US involvement in war crimes against Yemen: A Washington Post Investigation
A joint investigation published by the Washington Post confirmed that the United States has been implicated in war crimes committed by the coalition of aggression in Yemen since 2015 as a result of the extensive and continuous operational, logistical and technical support provided by Washington to the countries of aggression in their air military operations.
The investigation, which was conducted by the newspaper in conjunction with the Human Rights Institute of Columbia Law School, indicated that, based on the analysis of more than three thousand photos, reports, statements and videos, the squadrons of combat aircraft used by Saudi Arabia and the UAE during the air attacks on Yemen, received significant US assistance.
The investigation found that the United States participated in training and maneuvers with all the squadrons of Saudi and Emirati aircraft that carried out air strikes on Yemen, and that these practices took place on American soil at least four times, and included simulating air attack operations.
The joint investigation indicated that the Biden administration’s announcement last year to end “offensive” military support was not sincere.
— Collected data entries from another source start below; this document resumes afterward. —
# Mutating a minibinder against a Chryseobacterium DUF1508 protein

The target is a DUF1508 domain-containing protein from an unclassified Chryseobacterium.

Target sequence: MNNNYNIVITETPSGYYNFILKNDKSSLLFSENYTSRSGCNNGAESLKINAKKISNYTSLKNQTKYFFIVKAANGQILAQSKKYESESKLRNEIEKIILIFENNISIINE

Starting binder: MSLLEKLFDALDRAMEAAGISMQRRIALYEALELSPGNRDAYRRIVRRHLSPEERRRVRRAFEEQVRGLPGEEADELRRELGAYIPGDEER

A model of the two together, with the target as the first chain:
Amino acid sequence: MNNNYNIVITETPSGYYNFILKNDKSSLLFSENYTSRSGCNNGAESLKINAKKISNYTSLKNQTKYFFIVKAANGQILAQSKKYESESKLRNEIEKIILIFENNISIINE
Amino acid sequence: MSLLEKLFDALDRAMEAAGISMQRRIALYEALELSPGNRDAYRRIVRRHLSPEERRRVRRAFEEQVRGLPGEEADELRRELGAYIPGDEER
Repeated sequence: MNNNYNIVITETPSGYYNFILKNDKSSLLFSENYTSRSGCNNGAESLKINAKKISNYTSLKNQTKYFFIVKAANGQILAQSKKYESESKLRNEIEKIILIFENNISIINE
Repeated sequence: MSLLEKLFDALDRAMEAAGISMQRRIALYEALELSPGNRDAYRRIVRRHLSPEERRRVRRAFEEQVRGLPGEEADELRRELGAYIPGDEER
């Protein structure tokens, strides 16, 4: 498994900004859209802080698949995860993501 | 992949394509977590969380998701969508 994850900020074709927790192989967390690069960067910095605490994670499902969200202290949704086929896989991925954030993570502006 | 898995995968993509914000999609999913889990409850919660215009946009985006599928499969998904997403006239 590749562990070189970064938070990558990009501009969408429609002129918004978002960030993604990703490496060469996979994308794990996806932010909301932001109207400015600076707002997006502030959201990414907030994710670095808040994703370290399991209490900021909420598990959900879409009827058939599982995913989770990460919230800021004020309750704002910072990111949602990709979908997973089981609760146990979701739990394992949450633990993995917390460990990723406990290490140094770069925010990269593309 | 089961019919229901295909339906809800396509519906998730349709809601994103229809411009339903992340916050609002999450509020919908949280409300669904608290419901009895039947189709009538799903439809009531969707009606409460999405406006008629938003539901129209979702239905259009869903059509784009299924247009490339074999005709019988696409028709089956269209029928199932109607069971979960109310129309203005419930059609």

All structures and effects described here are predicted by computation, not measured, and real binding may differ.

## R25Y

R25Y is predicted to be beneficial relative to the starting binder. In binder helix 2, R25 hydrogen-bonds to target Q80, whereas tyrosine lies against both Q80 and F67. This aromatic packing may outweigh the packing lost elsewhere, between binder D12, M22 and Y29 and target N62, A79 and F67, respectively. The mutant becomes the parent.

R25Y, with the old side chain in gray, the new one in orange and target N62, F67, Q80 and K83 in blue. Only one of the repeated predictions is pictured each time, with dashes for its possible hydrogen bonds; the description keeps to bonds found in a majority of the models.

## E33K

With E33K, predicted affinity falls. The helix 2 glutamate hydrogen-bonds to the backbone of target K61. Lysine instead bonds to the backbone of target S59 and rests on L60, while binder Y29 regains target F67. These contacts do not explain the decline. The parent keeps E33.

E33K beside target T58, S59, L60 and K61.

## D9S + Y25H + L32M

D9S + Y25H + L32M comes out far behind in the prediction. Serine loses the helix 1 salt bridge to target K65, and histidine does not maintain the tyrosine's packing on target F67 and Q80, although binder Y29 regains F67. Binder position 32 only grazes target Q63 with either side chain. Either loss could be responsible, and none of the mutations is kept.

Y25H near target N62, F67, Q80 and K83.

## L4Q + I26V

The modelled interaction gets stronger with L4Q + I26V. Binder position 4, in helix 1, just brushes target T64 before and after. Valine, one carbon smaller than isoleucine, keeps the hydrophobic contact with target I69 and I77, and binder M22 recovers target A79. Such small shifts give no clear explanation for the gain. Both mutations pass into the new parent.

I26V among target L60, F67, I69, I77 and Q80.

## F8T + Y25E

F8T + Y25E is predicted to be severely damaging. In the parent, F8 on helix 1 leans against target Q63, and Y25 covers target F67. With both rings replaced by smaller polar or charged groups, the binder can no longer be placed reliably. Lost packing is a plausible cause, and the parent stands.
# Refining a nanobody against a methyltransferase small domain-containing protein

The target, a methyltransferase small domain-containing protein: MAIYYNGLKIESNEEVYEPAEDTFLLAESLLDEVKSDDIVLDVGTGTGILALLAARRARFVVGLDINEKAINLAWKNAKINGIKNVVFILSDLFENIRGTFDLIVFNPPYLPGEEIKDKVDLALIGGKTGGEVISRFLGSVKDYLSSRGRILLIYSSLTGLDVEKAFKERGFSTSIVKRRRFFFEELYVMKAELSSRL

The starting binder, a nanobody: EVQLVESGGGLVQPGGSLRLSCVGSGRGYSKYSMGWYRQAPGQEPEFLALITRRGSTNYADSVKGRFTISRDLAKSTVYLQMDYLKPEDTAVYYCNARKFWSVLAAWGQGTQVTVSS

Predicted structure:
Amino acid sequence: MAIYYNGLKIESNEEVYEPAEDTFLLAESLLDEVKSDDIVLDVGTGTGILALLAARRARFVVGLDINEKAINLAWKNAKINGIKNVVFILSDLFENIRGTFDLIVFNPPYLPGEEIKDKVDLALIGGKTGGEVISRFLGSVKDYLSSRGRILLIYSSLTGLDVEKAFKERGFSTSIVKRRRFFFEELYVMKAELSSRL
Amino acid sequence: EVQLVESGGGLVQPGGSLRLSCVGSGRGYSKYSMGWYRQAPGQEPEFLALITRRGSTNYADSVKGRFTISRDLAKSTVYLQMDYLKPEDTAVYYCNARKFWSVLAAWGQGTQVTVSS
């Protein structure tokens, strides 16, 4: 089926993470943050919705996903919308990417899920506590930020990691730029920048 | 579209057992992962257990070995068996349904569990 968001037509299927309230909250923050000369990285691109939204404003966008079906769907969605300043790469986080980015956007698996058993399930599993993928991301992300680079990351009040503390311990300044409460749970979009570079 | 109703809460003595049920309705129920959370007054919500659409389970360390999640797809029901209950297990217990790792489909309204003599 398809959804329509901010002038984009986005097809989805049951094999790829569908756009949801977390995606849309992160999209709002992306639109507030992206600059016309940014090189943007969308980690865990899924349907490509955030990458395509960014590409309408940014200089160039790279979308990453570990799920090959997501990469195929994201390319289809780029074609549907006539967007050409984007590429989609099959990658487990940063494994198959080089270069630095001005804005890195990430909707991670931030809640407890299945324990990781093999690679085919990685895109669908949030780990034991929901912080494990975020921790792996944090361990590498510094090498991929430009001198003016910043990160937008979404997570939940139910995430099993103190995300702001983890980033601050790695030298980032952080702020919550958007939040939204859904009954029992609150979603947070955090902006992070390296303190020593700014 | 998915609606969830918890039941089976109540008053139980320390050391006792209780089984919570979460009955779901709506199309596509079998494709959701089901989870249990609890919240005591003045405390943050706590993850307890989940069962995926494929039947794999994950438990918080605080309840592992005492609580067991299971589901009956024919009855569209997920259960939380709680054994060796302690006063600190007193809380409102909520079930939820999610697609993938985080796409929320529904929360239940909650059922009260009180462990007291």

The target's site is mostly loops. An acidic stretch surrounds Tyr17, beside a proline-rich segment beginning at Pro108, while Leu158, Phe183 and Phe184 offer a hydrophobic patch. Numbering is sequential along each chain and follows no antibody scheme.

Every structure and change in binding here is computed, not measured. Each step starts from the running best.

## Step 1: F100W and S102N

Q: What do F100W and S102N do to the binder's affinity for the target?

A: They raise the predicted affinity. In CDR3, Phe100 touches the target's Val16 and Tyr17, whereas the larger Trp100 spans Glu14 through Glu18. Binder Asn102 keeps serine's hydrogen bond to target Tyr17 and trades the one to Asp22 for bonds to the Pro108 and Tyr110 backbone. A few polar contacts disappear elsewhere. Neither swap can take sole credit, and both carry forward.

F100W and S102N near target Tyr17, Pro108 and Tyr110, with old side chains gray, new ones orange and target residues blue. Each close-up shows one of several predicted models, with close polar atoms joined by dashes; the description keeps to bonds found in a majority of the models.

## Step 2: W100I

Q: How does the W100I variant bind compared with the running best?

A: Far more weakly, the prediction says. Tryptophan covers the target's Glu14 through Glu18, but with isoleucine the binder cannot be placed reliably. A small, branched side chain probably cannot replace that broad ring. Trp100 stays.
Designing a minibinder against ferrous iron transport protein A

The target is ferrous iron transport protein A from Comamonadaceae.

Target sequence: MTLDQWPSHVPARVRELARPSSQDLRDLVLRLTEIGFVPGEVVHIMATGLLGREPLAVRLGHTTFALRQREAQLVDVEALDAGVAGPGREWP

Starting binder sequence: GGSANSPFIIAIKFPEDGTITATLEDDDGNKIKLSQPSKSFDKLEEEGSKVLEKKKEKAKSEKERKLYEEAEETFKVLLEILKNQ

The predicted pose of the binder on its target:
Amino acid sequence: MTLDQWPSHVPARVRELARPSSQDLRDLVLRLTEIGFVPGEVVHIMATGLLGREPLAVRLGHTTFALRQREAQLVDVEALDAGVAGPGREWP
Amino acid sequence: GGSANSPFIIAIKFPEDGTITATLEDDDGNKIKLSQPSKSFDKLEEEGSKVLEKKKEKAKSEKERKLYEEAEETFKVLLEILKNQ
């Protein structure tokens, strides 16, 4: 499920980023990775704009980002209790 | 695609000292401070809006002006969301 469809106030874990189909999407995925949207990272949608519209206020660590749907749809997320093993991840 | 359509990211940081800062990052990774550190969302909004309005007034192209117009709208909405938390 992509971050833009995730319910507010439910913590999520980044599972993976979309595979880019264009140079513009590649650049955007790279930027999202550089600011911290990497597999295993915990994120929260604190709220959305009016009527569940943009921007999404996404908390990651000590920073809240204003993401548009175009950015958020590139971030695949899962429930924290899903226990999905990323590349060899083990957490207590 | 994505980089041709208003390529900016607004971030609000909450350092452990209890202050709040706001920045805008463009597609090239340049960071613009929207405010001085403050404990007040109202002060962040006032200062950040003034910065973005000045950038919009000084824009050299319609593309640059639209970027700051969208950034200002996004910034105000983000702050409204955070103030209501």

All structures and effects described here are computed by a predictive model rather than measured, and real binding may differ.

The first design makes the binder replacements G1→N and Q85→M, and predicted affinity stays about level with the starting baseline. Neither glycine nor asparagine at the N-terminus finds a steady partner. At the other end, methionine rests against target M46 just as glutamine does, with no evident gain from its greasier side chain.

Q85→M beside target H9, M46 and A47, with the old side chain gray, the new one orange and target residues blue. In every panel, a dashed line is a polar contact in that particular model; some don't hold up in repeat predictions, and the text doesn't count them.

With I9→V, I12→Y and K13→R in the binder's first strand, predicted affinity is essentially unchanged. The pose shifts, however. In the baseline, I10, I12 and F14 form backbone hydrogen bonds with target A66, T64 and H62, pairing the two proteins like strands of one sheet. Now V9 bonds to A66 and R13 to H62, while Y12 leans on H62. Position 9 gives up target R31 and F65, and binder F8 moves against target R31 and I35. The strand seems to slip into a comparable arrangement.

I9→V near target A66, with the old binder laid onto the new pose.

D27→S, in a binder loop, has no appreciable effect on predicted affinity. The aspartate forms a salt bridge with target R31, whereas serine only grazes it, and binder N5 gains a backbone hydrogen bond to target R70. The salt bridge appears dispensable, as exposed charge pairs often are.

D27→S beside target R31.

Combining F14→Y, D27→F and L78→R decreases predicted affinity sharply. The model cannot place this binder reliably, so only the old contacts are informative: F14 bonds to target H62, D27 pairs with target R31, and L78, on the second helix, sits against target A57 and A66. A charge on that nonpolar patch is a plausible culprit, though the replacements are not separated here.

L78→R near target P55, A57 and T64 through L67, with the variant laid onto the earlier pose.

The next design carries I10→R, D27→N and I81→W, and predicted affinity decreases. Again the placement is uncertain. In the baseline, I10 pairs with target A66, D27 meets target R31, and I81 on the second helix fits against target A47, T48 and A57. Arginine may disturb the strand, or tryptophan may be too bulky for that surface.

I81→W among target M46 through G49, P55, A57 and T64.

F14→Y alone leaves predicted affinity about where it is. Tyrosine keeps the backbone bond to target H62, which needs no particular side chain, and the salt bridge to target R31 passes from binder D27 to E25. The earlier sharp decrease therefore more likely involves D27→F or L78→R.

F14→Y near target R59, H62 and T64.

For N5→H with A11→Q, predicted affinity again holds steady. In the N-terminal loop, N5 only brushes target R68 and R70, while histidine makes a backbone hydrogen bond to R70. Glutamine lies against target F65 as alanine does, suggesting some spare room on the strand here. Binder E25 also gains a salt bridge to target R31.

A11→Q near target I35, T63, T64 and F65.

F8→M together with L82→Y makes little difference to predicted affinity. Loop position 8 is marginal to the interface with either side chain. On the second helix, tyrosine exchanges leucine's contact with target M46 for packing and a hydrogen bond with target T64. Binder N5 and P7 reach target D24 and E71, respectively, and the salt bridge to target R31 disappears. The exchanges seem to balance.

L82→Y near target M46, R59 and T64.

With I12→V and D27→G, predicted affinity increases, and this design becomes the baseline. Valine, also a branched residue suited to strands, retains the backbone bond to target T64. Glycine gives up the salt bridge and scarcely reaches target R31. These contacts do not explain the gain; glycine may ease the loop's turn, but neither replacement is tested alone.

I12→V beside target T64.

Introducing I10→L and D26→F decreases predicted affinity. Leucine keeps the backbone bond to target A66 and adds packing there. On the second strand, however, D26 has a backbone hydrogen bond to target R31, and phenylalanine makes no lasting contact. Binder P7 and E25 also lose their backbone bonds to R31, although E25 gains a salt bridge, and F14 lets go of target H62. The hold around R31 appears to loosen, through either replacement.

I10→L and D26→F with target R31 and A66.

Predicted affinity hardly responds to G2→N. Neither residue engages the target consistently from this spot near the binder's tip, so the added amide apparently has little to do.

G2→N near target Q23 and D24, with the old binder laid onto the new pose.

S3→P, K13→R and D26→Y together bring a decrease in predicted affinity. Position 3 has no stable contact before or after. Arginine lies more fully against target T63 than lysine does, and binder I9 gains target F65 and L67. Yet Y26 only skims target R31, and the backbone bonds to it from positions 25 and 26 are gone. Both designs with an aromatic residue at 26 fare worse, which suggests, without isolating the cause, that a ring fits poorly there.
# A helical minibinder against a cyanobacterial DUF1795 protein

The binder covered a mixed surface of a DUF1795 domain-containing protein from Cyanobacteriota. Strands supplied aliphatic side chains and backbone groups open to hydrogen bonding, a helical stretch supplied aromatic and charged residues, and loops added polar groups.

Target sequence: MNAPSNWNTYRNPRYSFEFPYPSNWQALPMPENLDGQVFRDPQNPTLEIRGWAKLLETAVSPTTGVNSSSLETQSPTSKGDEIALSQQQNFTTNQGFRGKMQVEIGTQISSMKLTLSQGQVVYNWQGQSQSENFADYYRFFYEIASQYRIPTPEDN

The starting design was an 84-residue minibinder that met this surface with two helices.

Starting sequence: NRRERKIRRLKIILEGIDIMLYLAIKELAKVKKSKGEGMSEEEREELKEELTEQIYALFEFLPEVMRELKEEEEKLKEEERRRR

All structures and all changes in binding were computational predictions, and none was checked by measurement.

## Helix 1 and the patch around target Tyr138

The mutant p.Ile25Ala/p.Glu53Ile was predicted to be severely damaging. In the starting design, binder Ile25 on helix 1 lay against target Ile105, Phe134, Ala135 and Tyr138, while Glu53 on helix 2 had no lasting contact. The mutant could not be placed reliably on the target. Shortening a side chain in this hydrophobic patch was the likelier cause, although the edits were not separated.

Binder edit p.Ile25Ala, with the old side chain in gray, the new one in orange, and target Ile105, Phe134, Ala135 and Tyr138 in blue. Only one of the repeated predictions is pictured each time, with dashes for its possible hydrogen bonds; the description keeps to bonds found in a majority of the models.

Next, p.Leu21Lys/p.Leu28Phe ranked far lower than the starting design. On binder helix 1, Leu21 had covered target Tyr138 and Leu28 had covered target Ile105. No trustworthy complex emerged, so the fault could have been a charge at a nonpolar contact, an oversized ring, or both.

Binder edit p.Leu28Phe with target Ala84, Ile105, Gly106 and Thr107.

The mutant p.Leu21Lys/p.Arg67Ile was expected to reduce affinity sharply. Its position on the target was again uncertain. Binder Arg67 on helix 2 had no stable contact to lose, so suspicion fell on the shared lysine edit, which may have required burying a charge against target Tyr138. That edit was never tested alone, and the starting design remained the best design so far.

Analysis shows the continuation of maintenance contracts concluded by the US military and American companies to assist squadrons of aircraft that conduct offensive operations in Yemen.
The United States can limit air strikes on civilians by canceling maintenance contracts, noting that “there may be alternatives to munitions, but there is no alternative to these contracts and it is not possible to fly without them,” according to Representative Tom Malinowski, who served as Assistant Secretary of State for Human Rights during the Obama administration.
The investigation indicated that the United States does not deny its involvement in the crimes committed by the coalition of aggression in Yemen, but rather seeks to justify that involvement. They do this by justifying, through US officials, the “importance of the alliance with Saudi Arabia” and “strengthening its defenses,” according to the State Department spokesperson.
The investigation quoted US Army Major Rob Ludwick, a Pentagon spokesman, as acknowledging that “there is still a lot of work to be done” with the targeting procedures and investigative capabilities of the Saudi armed forces.
The Washington Post indicated that the contracts reviewed for this investigation were only a small part of the total US arms sales to the countries of the coalition of aggression because “details of some sales are never released to the public in some cases. One of those cases is direct commercial sales, where US companies sell directly to governments, and in some — such as arms deals worth less than $14 million — they don’t require congressional review and therefore, it is not publicly announced.”
The investigation denied allegations that the United States was not aware of the targets being hit by Saudi and Emirati fighters, noting that the former head of the US Central Command, General Joseph Votel, confirmed in his testimony in 2019 that “the United States has access to a detailed database of the coalition air strikes in Yemen.”
Moreover, it added that this database confirms that “some US officials have knowledge of the weapons that were used and the squadrons that participated in the air strikes that resulted in more harm to civilians than what is reported to the public and members of Congress.”
Ona Hathaway, a professor of law and political science at Yale University School of Law, pointed out that US sales that support violations of humanitarian and international law by the Saudis constitute complicity in war crimes.
The investigation also refuted US allegations of taking measures to “avoid civilian casualties” by sending in advisers, and later by adopting a policy requiring the sale of precision-guided missiles.
The investigation also refuted US allegations of taking measures to “avoid civilian casualties” by sending in advisers, and later by adopting a policy requiring the sale of precision-guided missiles. It explained that Human rights analysts in Yemen have confirmed they have not seen “real” change in the air campaign from these taken procedures. The Saudi aerial targeting of Yemen remains responsible for the vast majority of civilian deaths.